I walked into her room, her eyes barely open, and said “Really Bonnie? You know they don’t let me in nice places like this.” For the first time in my life I think I really understood the expression – her face lit up. It did. Mark Steines had come into the room with me as the three of us have shared some amazingly awful times together. He said – look who I brought Bonnie. She just kept saying “oh my god, oh my god, oh my god.” I knew then that coming was a good idea. But to me it seemed like the only thing TO do. Mark told some stories and she laughed. I sat by her side and held her hand. After a bit Mark had to leave but I couldn’t get up. I literally could not get up out of the chair. I couldn’t let go of her hand. Her eyes were closed. I didn’t even think she could hear me. Her breathing was so soft and deep and peaceful and again I just burst into tears. I kept wanting to ask her – where she was – how she felt – what was she thinking about. I was desperately looking for some clarity as to what it all means and for some reason I was convinced she would give it to me if I could just ask.

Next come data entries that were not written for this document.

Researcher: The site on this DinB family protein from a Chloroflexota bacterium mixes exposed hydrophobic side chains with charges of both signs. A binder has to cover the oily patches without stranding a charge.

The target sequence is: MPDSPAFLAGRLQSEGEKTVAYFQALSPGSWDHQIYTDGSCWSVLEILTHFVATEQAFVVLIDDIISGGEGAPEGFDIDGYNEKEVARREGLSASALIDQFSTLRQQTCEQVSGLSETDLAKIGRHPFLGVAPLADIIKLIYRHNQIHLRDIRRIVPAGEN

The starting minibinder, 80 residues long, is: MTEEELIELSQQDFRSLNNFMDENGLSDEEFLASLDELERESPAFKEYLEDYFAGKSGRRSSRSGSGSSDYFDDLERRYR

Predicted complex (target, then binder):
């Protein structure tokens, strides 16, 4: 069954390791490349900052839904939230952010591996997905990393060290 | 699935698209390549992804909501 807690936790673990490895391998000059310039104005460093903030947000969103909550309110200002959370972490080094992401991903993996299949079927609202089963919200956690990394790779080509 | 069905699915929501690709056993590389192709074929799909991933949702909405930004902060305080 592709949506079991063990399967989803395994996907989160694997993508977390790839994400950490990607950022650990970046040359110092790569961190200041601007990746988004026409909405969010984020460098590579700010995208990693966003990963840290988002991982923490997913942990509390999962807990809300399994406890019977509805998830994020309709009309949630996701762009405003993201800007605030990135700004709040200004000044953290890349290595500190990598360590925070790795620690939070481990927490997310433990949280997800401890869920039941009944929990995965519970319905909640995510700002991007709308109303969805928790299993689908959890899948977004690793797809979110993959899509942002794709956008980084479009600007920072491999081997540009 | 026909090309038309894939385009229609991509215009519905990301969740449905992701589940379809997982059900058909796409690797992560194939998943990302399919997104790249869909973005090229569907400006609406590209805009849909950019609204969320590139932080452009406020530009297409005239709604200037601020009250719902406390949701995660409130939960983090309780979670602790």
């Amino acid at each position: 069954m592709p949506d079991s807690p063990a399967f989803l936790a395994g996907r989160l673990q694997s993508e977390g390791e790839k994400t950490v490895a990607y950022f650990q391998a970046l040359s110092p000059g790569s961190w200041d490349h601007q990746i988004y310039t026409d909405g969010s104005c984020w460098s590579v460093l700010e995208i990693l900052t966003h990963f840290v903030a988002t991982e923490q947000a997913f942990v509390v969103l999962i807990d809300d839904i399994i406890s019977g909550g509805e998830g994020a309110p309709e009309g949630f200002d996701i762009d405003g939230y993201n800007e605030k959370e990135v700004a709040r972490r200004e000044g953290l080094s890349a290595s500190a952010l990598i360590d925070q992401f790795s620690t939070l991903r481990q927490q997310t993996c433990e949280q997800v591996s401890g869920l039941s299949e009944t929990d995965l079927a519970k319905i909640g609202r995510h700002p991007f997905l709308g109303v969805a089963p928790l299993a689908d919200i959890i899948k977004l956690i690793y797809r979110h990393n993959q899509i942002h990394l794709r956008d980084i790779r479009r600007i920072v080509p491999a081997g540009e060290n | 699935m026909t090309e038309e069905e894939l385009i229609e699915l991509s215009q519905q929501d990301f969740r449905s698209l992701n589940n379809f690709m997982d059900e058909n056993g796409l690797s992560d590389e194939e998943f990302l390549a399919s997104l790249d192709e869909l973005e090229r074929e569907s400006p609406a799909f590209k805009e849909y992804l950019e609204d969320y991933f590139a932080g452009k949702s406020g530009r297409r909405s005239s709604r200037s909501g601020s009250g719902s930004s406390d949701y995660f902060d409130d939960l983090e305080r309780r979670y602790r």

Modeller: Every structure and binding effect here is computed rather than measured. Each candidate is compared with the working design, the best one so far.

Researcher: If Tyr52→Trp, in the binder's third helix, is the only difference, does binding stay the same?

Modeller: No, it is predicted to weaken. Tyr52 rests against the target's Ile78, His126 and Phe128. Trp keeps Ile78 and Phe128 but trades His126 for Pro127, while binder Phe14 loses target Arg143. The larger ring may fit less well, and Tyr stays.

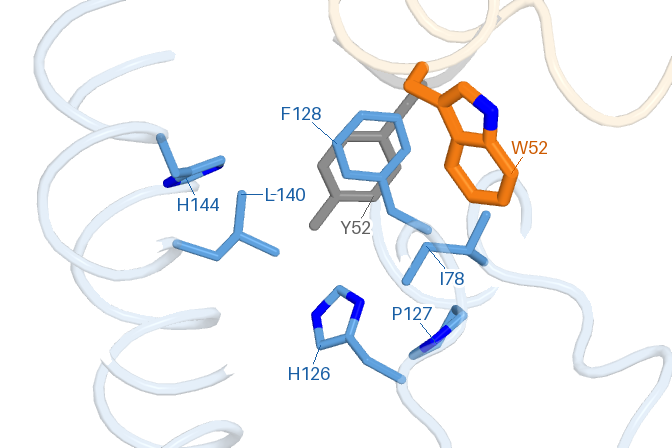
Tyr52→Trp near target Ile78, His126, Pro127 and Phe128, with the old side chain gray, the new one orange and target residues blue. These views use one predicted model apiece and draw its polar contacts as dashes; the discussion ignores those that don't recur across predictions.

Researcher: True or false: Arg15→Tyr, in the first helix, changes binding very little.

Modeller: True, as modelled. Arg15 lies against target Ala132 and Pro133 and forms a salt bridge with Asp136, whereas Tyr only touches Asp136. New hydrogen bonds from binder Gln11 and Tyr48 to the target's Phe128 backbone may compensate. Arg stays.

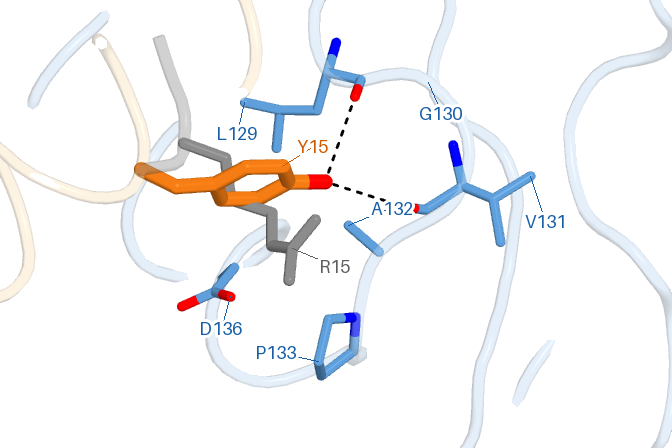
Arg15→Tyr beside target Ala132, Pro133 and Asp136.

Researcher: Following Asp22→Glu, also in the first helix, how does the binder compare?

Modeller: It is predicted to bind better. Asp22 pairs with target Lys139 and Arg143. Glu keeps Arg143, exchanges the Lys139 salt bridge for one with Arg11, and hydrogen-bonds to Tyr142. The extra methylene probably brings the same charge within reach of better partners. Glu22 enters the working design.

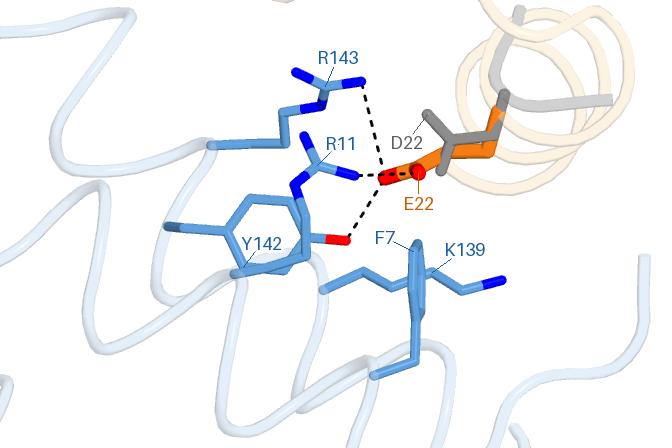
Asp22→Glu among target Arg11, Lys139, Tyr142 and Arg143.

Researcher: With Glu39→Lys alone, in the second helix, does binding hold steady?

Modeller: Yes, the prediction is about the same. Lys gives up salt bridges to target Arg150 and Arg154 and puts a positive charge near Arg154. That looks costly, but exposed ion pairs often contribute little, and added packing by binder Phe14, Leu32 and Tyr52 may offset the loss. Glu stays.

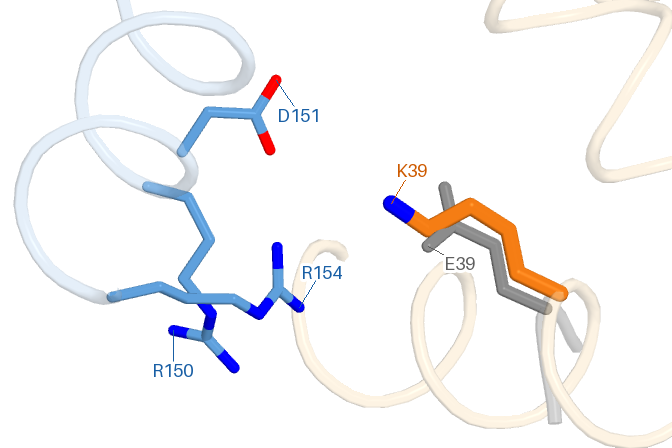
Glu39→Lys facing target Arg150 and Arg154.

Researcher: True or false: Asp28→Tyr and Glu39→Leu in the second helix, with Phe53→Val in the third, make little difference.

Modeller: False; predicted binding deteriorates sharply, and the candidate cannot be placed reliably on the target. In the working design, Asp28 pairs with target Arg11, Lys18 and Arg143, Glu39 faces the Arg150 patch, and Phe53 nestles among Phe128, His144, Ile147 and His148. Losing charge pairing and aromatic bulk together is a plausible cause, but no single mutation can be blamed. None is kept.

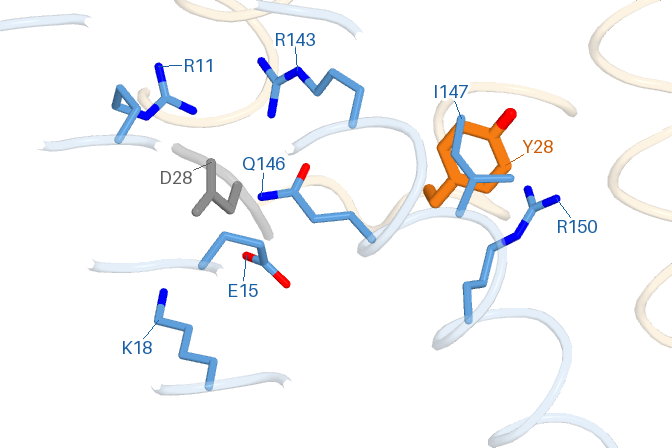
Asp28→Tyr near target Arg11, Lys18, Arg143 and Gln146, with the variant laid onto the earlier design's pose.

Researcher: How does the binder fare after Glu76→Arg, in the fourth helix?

There were so many people waiting to say goodbye and so I said “I have to go Bonnie.” Suddenly her eyes popped open and she spoke with such clarity as she said over and over again – “I love you so much. I miss you every day. I think about you all the time. You are always in my heart. I never stop thinking about you.” It was like she HAD to tell me. I said all the same things back to Bonnie, because I HAD to tell her too. I told her that I would always keep her in my heart and my mind. I also told her I was going to write about her. She said – “please.” I will never forget that moment. The tears were literally pouring down my face onto her skin. We never stopped holding hands. I know I’m not the first person to face losing someone and realizing that it’s important not to sweat the small stuff when the big thing is right out there looming every day. But I feel the clarity now. I will definitely think differently about the way I war with people. Sometimes it’s so damn silly. And while this may seem like making someones death all about me – this is just what i do – I write about things to set my mind straight. So, just deal with it.
I used to call Bonnie – Mrs. Tingle – it’s so long ago that I don’t even remember why – but I do know this – she is loved and I’m so happy I got to say goodbye.